At 35, the former world No.3, crowned at the US Open in 2014, seriously injured his right knee at the very start of the 2023 season during the tournament in Pune, India. Operated, it took him twelve months to recover, twelve months during which he thought several times that his career was over.
The Croatian had however launched his 2023 season with good momentum, after returning to the Top 15 for the first time since 2019. His injury stopped everything. After his operation, he played only one match on the main circuit, in July at the Umag tournament, at home, defeated in two sets in the first round and returned to the convalescence box, his knee again in bulk.
“It was an interesting year that was interrupted at the very beginning,” he said in an interview with AFP before the start of the ATP 250 tournament in Hong Kong, where the tall Croatian server (1m98) makes his return to the courts.
“I had meniscus surgery and then had cartilage problems,” he says.
Falling to 674th place, two places behind Rafael Nadal who is participating in the ATP 250 tournament in Brisbane, Australia, Cilic was not favored by the draw in Hong Kong, where he will face the German Jan- Lennard Struff, 25th player in the world.
“Definitely a tough opponent,” said the Croatian. “We have known each other for many years and we are really friends. So it’s going to be a big challenge, a solid mission.”
Cilic’s first objective at the start of the year is to best prepare for the Australian Open (January 15-28), the first round of the Grand Slam that he almost won in 2018, losing in the final to Roger Federer after five epic sets.
“I had a break point at the start of the fifth set but, well, I let it pass. What I would say about this period and the months that preceded it is that it was undoubtedly the best of my career,” he recalls.
But the idea is not to set specific goals.
“I was lucky for many years not to have any serious injuries,” he says. The past year has changed him: “If I have the opportunity to play, I will be really happy.
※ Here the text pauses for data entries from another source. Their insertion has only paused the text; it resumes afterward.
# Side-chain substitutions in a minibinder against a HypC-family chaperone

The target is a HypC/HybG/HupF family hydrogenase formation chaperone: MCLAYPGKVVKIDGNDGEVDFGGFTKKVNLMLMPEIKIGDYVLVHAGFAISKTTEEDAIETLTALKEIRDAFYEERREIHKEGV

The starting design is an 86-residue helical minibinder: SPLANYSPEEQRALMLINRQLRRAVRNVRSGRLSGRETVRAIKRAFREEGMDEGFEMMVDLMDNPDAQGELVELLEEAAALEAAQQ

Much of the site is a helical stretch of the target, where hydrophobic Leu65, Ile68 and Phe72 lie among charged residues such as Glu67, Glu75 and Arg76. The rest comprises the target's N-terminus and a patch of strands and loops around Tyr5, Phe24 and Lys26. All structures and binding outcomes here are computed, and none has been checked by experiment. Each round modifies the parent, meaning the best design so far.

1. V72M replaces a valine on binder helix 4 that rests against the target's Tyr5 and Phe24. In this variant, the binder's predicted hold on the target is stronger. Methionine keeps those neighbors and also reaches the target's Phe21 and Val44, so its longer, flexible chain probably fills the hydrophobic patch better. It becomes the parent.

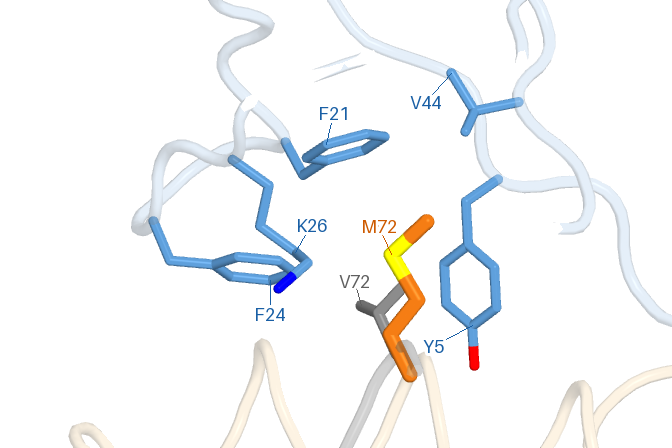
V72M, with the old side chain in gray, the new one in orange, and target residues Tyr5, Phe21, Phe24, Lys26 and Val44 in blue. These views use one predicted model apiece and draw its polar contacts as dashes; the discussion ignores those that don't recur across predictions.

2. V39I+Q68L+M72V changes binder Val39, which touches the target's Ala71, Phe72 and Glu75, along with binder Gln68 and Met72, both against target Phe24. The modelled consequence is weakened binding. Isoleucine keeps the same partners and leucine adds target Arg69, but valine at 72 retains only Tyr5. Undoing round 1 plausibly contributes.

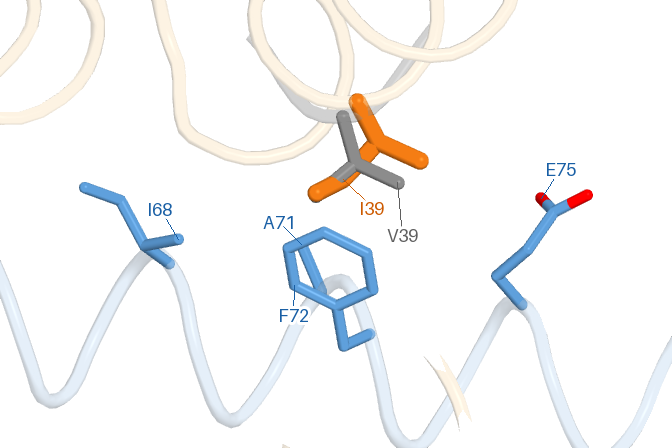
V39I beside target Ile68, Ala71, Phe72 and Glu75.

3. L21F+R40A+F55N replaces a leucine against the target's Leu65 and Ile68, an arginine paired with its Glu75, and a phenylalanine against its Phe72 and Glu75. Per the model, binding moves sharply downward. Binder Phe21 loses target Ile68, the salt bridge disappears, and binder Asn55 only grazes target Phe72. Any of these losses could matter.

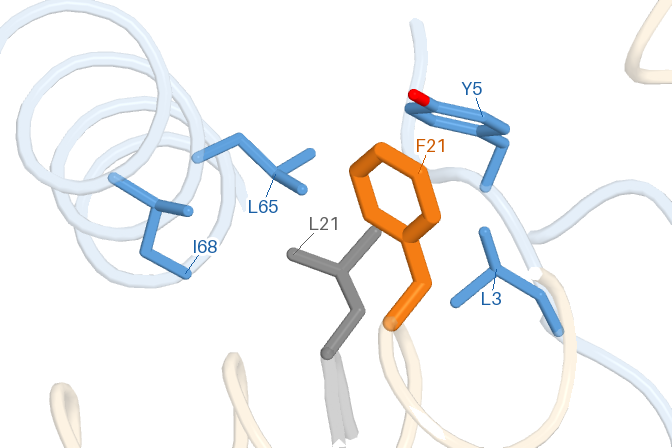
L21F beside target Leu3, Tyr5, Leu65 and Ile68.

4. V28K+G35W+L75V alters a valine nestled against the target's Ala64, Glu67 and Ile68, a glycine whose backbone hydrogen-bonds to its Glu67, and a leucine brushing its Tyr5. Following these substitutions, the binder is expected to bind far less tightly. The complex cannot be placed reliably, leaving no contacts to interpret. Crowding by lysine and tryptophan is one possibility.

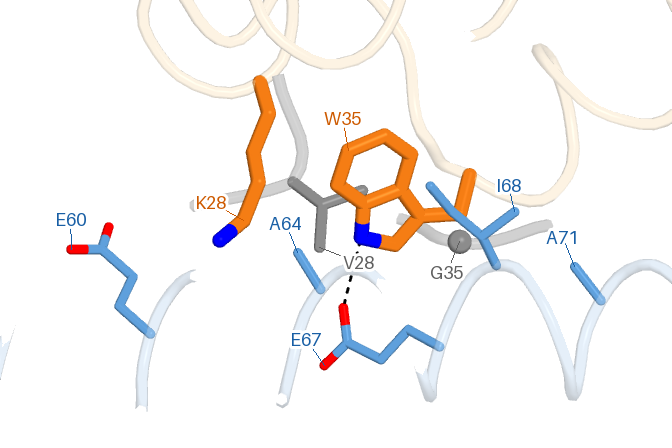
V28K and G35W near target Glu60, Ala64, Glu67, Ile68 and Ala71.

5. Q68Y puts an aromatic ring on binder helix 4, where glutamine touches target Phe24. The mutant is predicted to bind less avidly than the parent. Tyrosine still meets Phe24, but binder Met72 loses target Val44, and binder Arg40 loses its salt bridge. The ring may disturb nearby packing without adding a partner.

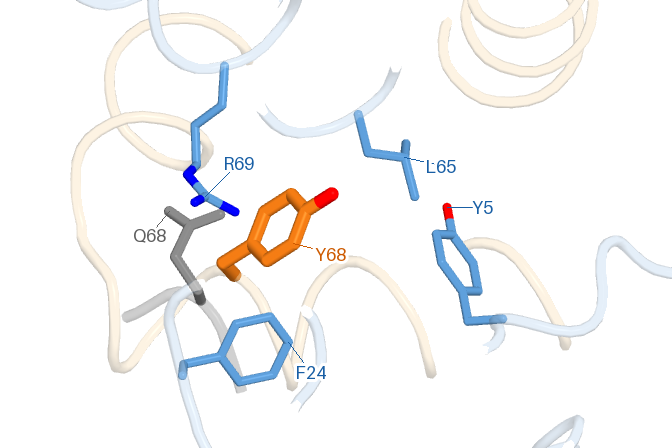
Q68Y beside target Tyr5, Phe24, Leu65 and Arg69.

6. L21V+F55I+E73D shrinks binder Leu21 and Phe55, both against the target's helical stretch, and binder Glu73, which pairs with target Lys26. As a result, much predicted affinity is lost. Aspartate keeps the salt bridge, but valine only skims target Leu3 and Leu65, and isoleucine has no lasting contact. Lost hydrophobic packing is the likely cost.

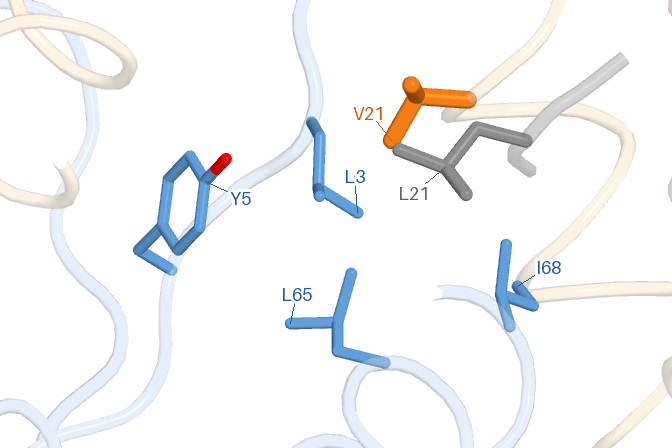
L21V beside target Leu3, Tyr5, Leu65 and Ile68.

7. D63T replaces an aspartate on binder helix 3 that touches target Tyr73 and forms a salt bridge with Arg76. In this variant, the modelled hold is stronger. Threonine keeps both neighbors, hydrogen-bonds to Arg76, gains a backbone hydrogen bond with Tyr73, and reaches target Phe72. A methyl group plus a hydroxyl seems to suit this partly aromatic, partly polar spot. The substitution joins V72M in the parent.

If not, if things go wrong or go wrong, well, it will be fine,” he notes.
This forced break from a professional career that began in 2005 also gave him time to think outside the framework of tennis.
“It was funny because I felt like I was a little more of a normal person than a tennis pro,” he says. “I was training and everything, but my mind was totally free from the circuit and at home, in the afternoons, I could spend time with my boys,” adds the father of two.
“Being away from the circuit gave me a different perspective, the idea that there is a different life.”